Entries supplied section start
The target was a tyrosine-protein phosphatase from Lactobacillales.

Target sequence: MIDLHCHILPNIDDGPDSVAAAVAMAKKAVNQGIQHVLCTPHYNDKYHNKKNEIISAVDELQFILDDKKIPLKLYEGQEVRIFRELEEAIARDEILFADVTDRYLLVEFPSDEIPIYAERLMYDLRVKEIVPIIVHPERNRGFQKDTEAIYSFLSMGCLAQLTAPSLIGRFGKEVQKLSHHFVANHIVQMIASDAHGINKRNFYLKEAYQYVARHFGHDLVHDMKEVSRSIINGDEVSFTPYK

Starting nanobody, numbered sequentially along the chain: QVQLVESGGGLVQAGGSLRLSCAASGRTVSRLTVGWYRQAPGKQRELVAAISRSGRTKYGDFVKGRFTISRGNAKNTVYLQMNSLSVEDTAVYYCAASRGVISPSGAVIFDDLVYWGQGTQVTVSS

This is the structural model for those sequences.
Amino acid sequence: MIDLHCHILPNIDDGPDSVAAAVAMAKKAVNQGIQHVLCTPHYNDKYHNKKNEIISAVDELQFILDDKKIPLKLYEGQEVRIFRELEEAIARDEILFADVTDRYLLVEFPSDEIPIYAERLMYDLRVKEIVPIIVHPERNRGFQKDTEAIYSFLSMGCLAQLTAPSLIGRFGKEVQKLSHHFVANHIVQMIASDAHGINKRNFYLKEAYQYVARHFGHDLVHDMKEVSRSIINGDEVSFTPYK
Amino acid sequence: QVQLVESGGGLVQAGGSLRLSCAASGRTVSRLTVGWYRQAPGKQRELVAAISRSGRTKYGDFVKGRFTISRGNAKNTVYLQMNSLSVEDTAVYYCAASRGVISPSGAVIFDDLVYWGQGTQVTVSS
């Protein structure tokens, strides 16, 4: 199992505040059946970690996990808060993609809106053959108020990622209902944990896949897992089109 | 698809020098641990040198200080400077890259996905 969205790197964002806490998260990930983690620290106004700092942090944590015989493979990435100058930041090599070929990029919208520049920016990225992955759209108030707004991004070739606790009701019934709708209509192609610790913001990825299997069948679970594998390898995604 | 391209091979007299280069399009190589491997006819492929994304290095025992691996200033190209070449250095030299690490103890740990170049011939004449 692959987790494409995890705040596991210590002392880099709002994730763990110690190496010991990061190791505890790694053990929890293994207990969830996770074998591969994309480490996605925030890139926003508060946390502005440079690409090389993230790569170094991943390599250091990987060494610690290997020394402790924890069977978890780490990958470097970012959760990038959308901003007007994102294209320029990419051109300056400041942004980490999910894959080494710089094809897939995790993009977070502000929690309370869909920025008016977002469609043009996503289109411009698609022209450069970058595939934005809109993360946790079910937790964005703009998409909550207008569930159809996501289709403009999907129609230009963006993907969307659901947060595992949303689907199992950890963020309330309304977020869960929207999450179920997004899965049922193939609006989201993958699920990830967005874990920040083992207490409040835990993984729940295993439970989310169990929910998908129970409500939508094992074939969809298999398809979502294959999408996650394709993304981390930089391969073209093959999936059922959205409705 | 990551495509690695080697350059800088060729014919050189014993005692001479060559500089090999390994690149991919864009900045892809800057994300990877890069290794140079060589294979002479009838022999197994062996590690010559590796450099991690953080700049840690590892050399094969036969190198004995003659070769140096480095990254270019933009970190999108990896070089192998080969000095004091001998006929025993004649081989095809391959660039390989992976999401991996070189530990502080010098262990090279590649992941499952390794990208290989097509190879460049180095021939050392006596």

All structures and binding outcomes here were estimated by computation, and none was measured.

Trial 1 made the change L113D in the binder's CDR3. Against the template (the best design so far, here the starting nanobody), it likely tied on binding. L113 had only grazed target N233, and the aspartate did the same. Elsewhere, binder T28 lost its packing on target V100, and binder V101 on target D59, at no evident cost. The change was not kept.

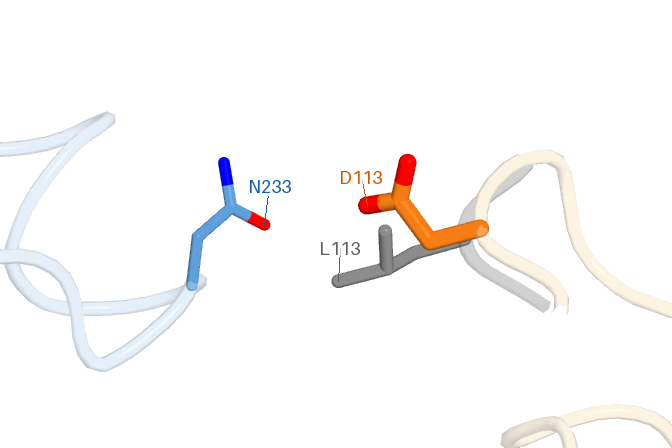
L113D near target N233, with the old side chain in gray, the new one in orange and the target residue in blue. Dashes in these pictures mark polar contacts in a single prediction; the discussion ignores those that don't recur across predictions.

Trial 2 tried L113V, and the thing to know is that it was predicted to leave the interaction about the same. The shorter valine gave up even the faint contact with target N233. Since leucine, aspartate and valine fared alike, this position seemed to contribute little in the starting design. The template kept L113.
Entries supplied section end
**Exercise instructions**:
Lines with the word "that" in them should be copied from the preceding records.

**Answer**:
L113D near target N233, with the old side chain in gray, the new one in orange and the target residue in blue. Dashes in these pictures mark polar contacts in a single prediction; the discussion ignores those that don't recur across predictions.
Trial 2 tried L113V, and the thing to know is that it was predicted to leave the interaction about the same. The shorter valine gave up even the faint contact with target N233. Since leucine, aspartate and valine fared alike, this position seemed to contribute little in the starting design. The template kept L113.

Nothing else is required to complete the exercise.